##### SOURCE MATERIAL #####
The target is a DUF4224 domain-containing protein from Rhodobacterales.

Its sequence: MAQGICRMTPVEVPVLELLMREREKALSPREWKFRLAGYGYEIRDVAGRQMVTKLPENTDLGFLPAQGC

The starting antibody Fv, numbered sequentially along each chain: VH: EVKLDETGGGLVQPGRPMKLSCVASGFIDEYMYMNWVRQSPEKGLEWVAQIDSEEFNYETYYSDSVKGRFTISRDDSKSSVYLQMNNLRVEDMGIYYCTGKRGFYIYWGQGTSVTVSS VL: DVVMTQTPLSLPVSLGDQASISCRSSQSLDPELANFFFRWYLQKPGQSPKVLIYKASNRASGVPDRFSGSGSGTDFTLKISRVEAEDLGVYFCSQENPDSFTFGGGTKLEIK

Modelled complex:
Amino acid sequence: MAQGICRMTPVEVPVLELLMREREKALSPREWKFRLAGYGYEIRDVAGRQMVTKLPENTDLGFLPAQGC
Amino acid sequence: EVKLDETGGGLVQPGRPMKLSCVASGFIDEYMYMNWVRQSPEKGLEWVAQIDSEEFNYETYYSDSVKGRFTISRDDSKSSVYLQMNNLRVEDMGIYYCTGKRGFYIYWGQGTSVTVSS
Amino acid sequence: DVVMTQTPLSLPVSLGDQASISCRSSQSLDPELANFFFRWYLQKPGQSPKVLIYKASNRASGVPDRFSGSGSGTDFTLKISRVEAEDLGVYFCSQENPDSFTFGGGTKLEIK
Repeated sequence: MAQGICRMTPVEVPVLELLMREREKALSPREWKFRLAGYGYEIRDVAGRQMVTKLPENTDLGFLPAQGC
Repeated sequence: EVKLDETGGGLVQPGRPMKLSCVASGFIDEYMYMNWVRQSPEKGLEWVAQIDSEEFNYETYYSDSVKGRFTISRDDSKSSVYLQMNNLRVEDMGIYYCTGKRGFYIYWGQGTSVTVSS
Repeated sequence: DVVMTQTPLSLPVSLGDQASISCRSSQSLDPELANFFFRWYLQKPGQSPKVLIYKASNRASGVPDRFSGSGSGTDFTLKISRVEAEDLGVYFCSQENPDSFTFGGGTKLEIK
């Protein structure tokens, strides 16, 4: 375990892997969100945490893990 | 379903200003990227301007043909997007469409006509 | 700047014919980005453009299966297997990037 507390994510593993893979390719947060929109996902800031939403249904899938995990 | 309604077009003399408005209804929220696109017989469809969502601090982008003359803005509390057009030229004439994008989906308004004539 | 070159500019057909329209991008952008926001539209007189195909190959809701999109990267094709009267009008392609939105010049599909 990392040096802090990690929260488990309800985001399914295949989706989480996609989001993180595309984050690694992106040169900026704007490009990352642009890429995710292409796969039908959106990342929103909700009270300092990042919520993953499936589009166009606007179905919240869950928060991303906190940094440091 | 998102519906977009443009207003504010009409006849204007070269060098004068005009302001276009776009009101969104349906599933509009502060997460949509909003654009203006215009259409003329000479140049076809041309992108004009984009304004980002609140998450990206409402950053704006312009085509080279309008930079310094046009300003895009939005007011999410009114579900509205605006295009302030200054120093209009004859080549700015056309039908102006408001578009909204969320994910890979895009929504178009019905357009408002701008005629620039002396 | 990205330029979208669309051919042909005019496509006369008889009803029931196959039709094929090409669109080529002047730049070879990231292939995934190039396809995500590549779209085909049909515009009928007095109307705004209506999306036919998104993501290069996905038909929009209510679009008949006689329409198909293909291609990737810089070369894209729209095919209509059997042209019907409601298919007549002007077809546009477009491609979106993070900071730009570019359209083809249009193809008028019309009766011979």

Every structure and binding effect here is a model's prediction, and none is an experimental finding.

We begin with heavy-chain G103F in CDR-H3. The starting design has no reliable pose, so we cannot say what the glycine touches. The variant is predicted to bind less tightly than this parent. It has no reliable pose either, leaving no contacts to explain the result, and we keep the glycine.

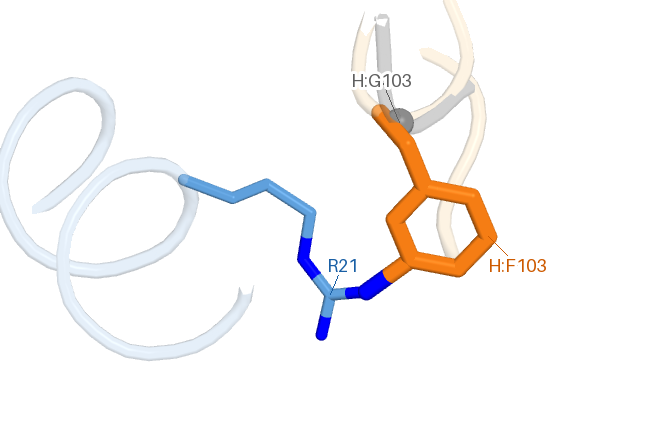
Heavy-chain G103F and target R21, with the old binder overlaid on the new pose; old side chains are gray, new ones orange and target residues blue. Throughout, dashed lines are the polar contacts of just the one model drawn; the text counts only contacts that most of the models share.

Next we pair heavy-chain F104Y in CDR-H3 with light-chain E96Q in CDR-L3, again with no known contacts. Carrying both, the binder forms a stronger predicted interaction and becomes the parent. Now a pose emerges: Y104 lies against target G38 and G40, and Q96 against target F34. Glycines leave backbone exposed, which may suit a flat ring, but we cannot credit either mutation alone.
#####
■ TASK:
The required output is the exact sequence of lines from the one containing "Heavy-chain G103F and" through the end of the listing, both endpoints included.

■ TASK RESULT:
Heavy-chain G103F and target R21, with the old binder overlaid on the new pose; old side chains are gray, new ones orange and target residues blue. Throughout, dashed lines are the polar contacts of just the one model drawn; the text counts only contacts that most of the models share.

Next we pair heavy-chain F104Y in CDR-H3 with light-chain E96Q in CDR-L3, again with no known contacts. Carrying both, the binder forms a stronger predicted interaction and becomes the parent. Now a pose emerges: Y104 lies against target G38 and G40, and Q96 against target F34. Glycines leave backbone exposed, which may suit a flat ring, but we cannot credit either mutation alone.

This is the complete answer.